I kind of feel bad that I didn’t ride my bike today or go to the gym. Actually, when my friend cancelled our biking plans on me, I still couldn’t have gone with other people and I chose not to. I am a little bit angry with my body and hope that it recovers fast before the weekend as I have another active trip planned. But honestly, I don’t have a right to be angry with my body. I think my body does not deserve the way I treat it. I don’t feed it properly, I don’t give it much rest and I don’t give it enough water. I feel that I exhausted it…
For the last couple of weeks (or maybe months), I have been running around like a crazy woman. I am planning my summer trips, fall trips, running errands all the time, trying to exercise between hiking, trail running and mountain biking, meeting friends, taking care of the dog, training the dog and dealing with his crap, keeping up with grocery essentials, guest visits, shit braking in the house, plus extra house projects and work. Wow. Oh and plus I have to go to the gym 8 times a week to keep my free memberships there (a perk of being a spouse of a deployed soldier)!
The thing is that half of all of that is on me. I am intentionally staying busy. I have no family here. My husband has been deployed for 8 months. I am actually really proud that I am handling things on my own and that I got my routine down. I am trying to stay busy. I do not want to feel lonely and want to be productive. But maybe it is too much for me even my body had to tell me to stop? But man, I cannot stop: I have a car oil appointment scheduled this week( itis 1000 miles past due.) And then I need to do my car registration thing as July is almost over and then I need to bike and go to the gym and meet with friends and do work happy hours. Stop! And slow down.
However, I don’t view my life as hectic. Only looking back after the fact I am like, wow, I have been busy! I feel like slow dog walks and park plays each morning and evening have been my sanity. It is quiet, I can hear the birds singing. I am enjoying the flowers, trees, mountains and fresh air.
I am also trying to figure out feeding myself situation as it is so related to my body state!

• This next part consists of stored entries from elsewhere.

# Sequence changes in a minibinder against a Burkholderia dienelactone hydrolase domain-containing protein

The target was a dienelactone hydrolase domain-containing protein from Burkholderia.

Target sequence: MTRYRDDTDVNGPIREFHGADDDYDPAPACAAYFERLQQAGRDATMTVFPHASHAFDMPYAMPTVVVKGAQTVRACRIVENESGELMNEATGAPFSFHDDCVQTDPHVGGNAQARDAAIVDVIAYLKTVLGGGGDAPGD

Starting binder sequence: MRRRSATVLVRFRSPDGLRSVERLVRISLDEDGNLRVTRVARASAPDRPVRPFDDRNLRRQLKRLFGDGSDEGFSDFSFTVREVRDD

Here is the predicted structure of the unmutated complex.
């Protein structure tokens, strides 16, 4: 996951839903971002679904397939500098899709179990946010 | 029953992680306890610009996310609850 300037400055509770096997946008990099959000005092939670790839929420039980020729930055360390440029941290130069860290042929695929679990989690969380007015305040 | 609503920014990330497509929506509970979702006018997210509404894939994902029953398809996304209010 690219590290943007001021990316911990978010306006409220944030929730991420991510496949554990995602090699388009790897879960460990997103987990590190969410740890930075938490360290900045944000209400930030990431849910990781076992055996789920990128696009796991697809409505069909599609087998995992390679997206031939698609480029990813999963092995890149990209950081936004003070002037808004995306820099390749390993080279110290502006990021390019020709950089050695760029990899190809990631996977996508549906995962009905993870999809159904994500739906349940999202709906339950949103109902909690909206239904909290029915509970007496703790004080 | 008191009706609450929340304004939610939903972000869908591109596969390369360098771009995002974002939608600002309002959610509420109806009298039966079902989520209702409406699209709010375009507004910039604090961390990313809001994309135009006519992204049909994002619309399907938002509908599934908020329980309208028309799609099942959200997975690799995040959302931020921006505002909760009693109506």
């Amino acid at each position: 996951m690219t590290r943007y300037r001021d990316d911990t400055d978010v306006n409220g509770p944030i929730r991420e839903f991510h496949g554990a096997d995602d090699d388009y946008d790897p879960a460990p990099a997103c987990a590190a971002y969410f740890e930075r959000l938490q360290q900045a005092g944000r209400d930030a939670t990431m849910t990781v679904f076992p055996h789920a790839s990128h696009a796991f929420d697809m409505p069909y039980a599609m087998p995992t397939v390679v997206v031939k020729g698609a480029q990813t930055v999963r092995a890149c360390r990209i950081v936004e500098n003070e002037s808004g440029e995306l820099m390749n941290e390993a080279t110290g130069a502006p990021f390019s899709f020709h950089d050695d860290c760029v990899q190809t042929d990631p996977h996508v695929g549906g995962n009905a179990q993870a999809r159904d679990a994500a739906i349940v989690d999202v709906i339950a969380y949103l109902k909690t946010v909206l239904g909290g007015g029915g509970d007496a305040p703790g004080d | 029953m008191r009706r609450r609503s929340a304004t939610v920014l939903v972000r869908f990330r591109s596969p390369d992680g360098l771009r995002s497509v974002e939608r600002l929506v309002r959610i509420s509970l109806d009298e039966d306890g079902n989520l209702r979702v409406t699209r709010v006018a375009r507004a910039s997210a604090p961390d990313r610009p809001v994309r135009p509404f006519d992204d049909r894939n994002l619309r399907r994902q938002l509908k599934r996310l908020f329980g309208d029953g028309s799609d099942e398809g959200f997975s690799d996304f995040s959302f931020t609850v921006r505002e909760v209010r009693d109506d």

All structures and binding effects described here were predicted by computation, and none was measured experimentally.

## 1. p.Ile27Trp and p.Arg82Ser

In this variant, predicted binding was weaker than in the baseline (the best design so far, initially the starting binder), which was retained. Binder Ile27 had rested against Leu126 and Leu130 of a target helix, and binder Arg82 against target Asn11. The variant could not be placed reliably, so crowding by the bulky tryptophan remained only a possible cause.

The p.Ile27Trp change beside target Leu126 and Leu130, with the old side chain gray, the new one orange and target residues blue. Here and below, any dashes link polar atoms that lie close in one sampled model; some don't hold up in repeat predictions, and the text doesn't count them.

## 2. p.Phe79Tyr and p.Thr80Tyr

I hate cooking. I don’t remember when was the last time I cooked a proper meal. During a Camping trip two weeks ago?? The situation definitely worsened since the time my husband left. For a couple of months, I was consuming HelloFresh boxes while I had a nice discount with them. Oh boy, it was stressful. I had to make sure that I cooked three times a week otherwise the packages would go bad. But I was feeding myself well. Then there was a time I was doing meal prepping on Sundays. Meals would last me for a couple of days during the week. It was too much work and I couldn’t eat my creations for that long, they were not tasty enough and I would get tired of the same food. Then, I did salads for lunches but I would get hungry too fast and my spinach would always go bad by the time I finish it.
But last week was the worst. I barely ate any lunches and was getting fast food dinners. My work was so slammed to go out for lunch, I didn’t have any food in the fridge to pack lunches, or I didn’t want to eat the stuff I would bring. The thing is that I like to eat but I don’t like to cook and I am too frugal to eat out all the time. And when I am stressed, I cannot eat.
I feel bad about complaining on this matter as I should be grateful for such an abundance of food around. There are so many fast food chains and the grocery stores have multiple options for food prep.
Maybe I should give myself a break and hire a cook? I think I can afford it and then I won’t die from malnutrition!
Anyway, I am going to bed early today. I am exhausted.